The Journal of Bone and Joint Surgery, Vol 61, Issue 2 201-207, Copyright © 1979 by Journal of Bone and Joint Surgery, Inc
Failed lumbar disc surgery and repeat surgery following industrial injuries
G Waddell, EG Kummel, WN Lotto, JD Graham, H Hall and JA McCulloch
One hundred and seventy-nine of the compensation patients in this study who
had one low-back operation had to have repeat back surgery. One hundred and
three Workmen's Compensation Board patients who were reoperated on by a
number of surgeons in the Toronto area were independently reviewed with one
to two years of follow-up. Many had residual back pain, limited lumbar
movement, presisting nerve-root deficits, and psychological disturbances.

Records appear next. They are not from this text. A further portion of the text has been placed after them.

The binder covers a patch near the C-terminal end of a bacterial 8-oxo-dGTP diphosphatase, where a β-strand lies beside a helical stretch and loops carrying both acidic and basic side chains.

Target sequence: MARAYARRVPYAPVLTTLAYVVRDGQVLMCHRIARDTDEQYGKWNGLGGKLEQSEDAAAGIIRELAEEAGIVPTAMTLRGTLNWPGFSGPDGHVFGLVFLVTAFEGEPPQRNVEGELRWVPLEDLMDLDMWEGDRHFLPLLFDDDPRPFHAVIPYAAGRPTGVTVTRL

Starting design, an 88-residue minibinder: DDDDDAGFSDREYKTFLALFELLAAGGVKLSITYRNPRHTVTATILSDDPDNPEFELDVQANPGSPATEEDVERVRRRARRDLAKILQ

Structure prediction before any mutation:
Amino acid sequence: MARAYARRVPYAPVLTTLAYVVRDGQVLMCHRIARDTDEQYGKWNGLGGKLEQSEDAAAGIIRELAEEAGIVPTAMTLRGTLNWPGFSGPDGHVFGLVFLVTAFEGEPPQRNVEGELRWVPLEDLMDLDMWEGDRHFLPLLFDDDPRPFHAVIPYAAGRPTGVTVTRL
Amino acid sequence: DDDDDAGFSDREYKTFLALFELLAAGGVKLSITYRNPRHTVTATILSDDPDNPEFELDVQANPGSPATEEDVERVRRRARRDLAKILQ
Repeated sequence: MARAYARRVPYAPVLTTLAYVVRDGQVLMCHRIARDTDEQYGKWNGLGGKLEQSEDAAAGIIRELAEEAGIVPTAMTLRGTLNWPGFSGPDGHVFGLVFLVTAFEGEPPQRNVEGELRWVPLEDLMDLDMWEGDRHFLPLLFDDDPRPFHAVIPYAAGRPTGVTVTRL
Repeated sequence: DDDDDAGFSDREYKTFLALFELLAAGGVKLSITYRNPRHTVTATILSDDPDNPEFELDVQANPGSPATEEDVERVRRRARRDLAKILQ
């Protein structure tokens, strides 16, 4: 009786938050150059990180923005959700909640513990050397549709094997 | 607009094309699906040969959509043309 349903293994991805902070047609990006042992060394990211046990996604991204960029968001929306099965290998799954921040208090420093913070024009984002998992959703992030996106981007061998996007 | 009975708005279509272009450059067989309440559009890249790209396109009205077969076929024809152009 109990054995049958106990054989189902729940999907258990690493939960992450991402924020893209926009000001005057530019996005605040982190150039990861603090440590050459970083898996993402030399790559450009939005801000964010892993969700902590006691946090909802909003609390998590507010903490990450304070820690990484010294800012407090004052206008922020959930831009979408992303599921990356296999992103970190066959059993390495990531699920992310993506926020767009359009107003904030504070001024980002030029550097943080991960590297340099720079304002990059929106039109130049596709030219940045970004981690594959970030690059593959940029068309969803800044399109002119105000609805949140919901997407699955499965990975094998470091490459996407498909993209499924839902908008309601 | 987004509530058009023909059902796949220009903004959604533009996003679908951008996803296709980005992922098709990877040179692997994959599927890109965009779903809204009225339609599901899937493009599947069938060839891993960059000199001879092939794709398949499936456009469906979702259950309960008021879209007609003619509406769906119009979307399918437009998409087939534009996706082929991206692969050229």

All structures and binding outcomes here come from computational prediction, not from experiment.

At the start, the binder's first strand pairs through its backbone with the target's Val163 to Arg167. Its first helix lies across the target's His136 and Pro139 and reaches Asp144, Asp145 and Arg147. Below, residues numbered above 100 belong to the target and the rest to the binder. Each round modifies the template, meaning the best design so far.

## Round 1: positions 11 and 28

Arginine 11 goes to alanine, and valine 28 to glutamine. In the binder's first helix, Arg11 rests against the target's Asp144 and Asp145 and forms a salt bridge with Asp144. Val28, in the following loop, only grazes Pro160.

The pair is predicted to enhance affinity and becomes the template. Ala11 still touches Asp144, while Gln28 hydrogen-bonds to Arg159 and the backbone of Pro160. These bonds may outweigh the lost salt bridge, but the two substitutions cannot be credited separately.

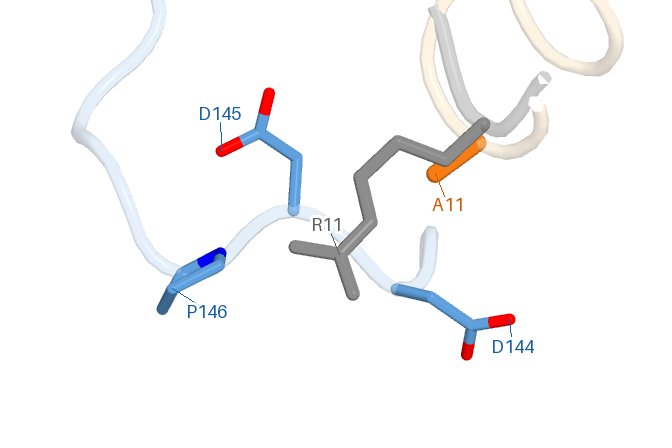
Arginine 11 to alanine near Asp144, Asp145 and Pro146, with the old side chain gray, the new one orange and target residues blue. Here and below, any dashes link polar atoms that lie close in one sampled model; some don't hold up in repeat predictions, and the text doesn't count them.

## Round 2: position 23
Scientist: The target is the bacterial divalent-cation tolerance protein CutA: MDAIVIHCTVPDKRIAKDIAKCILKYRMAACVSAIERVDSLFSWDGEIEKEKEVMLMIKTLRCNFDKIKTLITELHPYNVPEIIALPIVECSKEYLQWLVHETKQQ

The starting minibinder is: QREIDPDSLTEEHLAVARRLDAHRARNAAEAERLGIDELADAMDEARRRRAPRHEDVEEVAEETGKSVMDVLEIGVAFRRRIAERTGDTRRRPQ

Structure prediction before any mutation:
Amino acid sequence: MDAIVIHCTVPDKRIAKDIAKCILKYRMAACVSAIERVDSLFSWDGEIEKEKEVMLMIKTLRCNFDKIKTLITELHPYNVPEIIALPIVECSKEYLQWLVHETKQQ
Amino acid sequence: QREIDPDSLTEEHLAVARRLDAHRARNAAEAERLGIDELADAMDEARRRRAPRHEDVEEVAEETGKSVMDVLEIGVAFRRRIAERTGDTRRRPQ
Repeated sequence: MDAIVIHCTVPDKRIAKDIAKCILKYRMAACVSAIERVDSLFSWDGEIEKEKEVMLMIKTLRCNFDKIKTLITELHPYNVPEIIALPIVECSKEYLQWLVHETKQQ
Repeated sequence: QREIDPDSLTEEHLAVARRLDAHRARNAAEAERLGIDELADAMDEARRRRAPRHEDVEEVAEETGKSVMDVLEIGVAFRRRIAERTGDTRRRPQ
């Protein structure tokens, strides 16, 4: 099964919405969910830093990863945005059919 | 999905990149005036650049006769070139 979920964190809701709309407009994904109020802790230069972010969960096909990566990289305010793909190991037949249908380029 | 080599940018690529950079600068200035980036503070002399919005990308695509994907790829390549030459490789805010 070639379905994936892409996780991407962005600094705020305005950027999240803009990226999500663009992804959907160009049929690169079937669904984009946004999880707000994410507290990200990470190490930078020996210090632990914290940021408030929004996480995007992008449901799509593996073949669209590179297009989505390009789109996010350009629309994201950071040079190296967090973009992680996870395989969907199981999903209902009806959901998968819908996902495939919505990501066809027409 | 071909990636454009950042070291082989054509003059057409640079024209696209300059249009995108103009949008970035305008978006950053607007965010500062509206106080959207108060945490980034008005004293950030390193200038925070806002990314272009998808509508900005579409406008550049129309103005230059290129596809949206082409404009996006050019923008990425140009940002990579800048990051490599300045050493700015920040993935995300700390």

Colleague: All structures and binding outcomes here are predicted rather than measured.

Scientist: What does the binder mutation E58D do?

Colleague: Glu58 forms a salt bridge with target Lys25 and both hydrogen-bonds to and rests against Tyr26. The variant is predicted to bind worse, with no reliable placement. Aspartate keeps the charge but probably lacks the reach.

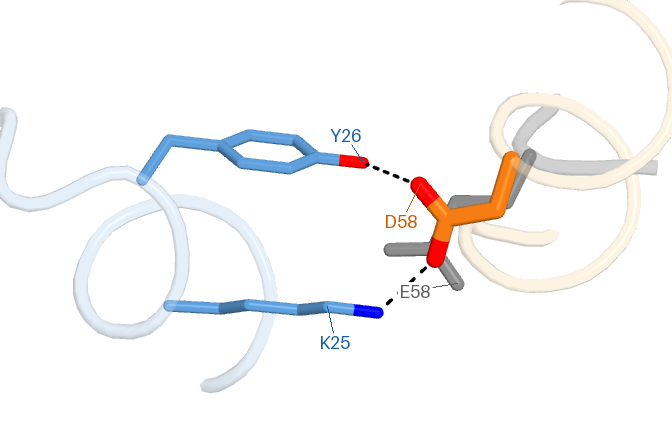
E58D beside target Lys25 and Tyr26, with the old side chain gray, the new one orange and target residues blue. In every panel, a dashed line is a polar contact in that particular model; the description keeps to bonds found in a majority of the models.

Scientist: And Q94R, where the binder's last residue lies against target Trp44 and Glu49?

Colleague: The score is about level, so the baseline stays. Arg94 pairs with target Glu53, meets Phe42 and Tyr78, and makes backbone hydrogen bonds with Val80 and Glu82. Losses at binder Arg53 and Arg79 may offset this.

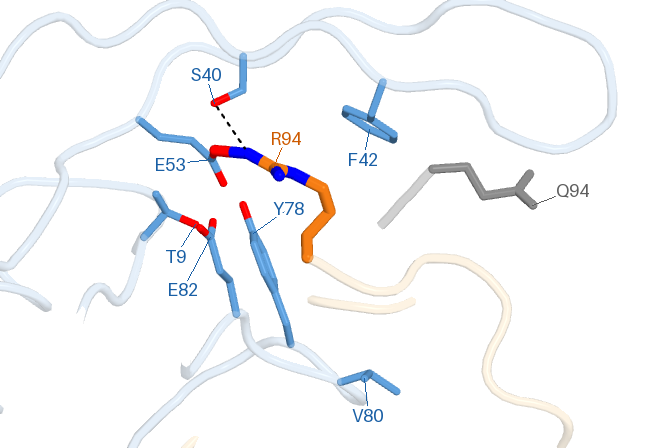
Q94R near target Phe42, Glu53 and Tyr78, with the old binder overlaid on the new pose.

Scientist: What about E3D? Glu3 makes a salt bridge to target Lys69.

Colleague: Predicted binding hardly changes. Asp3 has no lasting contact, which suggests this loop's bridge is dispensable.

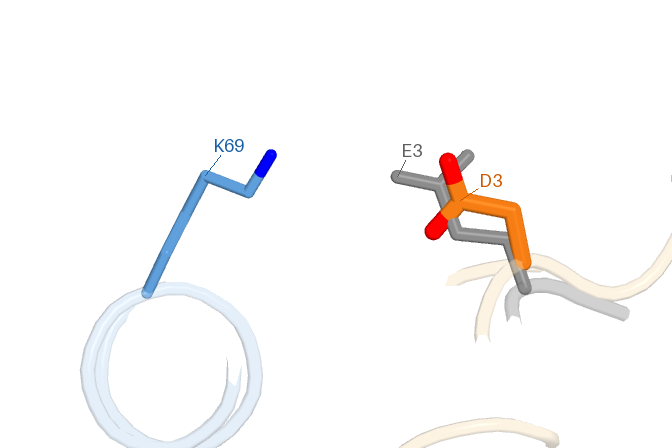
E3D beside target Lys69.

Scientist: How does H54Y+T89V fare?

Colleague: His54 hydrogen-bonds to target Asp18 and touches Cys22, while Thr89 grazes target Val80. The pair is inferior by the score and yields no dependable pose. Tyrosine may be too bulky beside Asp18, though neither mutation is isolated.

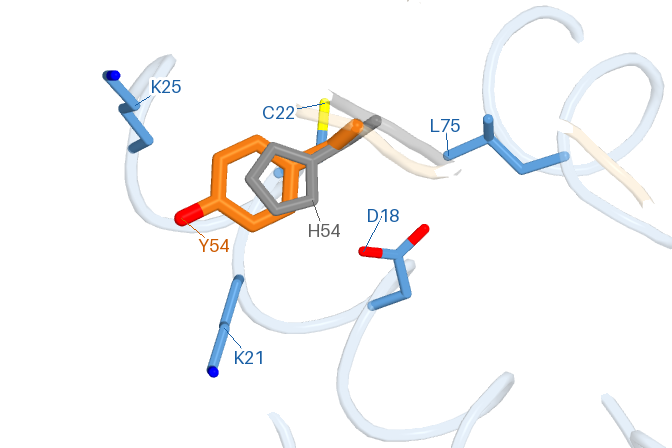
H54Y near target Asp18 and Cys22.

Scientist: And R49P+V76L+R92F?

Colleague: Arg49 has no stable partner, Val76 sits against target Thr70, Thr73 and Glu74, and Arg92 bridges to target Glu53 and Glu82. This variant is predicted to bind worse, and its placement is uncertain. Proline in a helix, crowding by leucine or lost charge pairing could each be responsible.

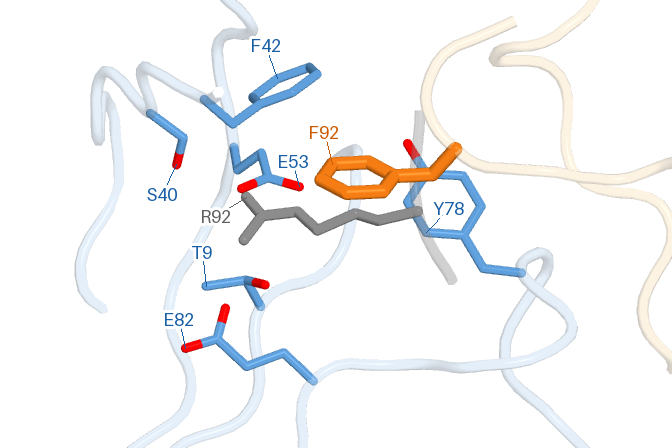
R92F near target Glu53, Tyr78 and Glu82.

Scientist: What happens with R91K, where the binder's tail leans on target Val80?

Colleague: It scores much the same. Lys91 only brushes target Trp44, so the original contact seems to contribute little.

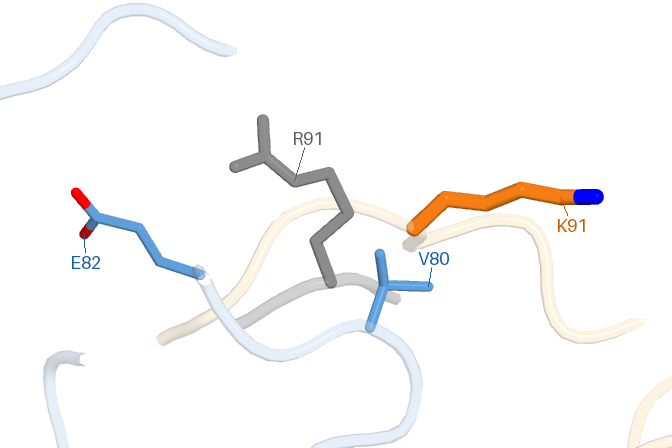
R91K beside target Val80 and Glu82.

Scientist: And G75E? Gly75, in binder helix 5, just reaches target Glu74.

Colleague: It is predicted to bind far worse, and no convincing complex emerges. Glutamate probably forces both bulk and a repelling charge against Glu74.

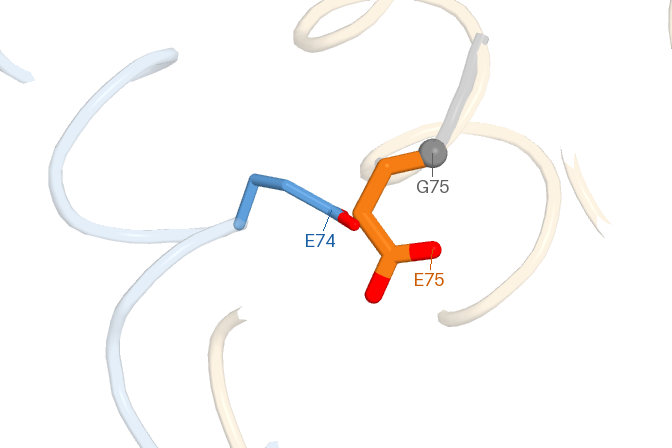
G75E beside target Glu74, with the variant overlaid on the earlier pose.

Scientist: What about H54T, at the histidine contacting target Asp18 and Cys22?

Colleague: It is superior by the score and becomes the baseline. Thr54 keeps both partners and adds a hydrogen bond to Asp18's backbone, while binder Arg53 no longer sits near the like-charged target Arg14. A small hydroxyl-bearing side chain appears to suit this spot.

Forty per cent of the second operations were successful. Subsequent
operations yielded progressively poorer results and made more patients
worse than better. Operations were frequently undertaken without clear
indications or evidence of correctable organic lesions. The results of
repeat operations were better when the preceding operation had given more
than six months' relief, when sciatica overshadowed back pain, and when a
definite recurrent disc herniation was found. Scarring and neurolysis,
previous infection, repair of a pseudarthrosis, and adverse psychological
factors precluded a good result. Careful patient selection based on total
evaluation of the disability including psychological assessment, accurate
localization of the lesion by detailed investigation, and, most important,
a logical sequence of decisions based on clear, objective criteria are
prerequisites for this complex and demanding surgery. Caution and restraint
are required when contemplating repeat back surgery.